Leading European risk managers – and Professor Ribstein – fear that more regulation will follow the current crisis, and with no better effect than SOX. Paul Taylor, vice-president of FERMA, stated: ‘The knee jerk reaction will be an increase in regulation and an increase in controls, where the key to managing risk is to have an enterprise-wide risk management process in place. My concern is that we will have son of SOX and grandson of SOX, and that they will create huge costs without changing anything. You can have all the controls you like, but if the board do not buy into their purpose, it is just window dressing.’

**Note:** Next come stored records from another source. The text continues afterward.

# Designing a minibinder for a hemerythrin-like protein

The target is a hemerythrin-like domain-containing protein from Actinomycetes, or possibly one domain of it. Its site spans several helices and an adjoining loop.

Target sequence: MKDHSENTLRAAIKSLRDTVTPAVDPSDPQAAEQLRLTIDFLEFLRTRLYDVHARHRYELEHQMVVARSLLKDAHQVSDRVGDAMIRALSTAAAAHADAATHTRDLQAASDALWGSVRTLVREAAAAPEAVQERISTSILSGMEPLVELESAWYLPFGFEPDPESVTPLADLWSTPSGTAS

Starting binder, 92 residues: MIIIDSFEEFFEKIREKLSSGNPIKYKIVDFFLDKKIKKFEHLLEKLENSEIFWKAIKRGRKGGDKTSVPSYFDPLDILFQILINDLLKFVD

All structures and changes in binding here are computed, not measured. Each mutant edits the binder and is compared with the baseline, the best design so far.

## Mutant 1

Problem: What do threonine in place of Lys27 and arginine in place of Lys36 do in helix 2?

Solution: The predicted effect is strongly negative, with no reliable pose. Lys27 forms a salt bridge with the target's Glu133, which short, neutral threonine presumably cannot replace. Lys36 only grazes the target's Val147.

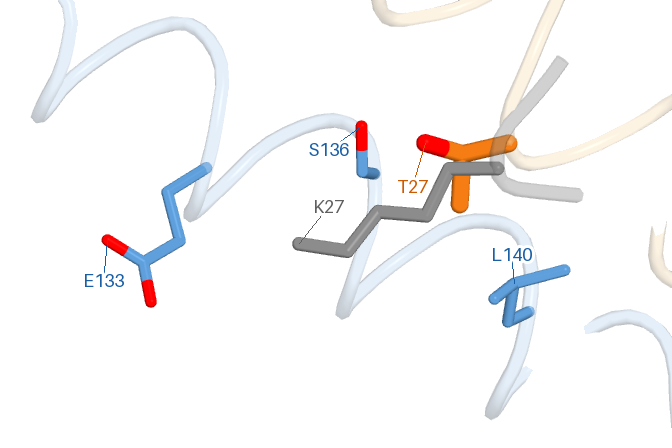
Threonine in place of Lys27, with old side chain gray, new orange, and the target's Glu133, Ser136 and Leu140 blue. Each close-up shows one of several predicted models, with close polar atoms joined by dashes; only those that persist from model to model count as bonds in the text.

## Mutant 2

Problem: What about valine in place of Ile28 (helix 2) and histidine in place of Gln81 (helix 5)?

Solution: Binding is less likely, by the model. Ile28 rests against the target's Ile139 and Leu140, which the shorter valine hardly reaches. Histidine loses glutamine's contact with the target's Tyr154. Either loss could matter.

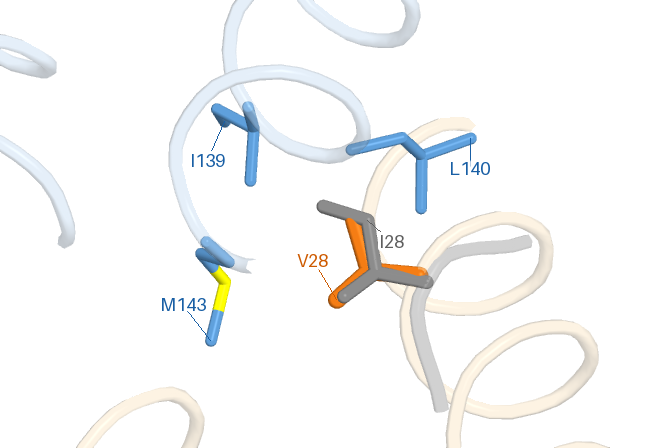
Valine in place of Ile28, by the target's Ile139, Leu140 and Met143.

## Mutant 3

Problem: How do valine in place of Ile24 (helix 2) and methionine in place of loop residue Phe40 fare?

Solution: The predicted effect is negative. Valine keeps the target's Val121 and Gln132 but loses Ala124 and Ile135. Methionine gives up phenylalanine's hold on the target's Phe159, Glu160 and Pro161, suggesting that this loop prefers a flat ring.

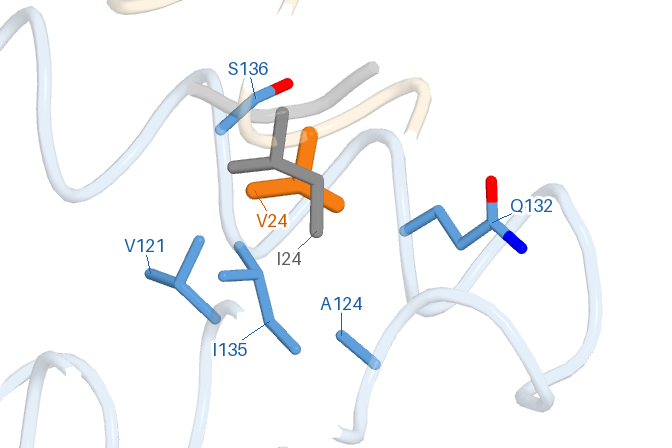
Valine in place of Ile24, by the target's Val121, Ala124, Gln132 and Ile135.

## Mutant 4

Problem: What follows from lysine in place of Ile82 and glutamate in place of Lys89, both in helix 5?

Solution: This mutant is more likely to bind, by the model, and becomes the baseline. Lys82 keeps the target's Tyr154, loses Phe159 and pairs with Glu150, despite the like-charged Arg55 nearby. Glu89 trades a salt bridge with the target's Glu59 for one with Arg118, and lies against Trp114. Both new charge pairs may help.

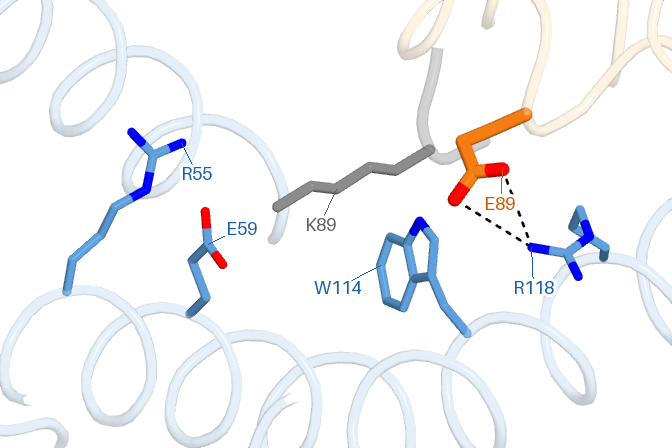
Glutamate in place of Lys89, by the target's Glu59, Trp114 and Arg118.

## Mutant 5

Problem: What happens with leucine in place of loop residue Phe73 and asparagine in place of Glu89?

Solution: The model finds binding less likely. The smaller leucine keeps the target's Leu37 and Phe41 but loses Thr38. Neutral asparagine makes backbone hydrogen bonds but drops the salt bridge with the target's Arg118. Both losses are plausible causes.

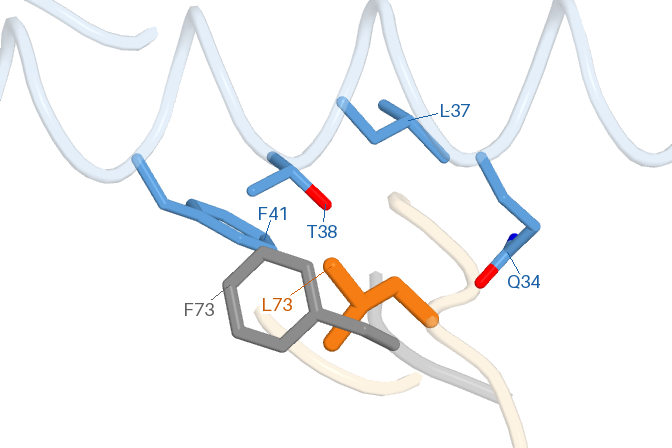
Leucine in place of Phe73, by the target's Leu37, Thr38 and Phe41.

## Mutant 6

Warren Buffett himself asked in 2002 why intelligent and decent directors could fail miserably. The answer, he said, lay in what he called the collegiate boardroom atmosphere, in which it was extremely difficult for other directors to question or challenge the CEO’s decisions.

This is assuming they want to try. Richard Finlay, head of the Centre for Corporate and Public Governance, described the directors of Bear Stearns as ‘one of the most incurious and acquiescent boards in history’.

Buffett’s prescription for dealing with this fundamental risk is that action by big shareholders would get rid of mediocre CEOs and eliminate over-reaching ones. In Berkshire Hathaway’s 2002 report, he wrote: ‘The logistics aren’t that tough... Twenty, or even fewer, of the largest institutions, acting together, could effectively reform corporate governance at a given company, simply by withholding their votes for directors who were tolerating odious behaviour. In my view, this kind of concerted action is the only way that corporate stewardship can be meaningfully improved.’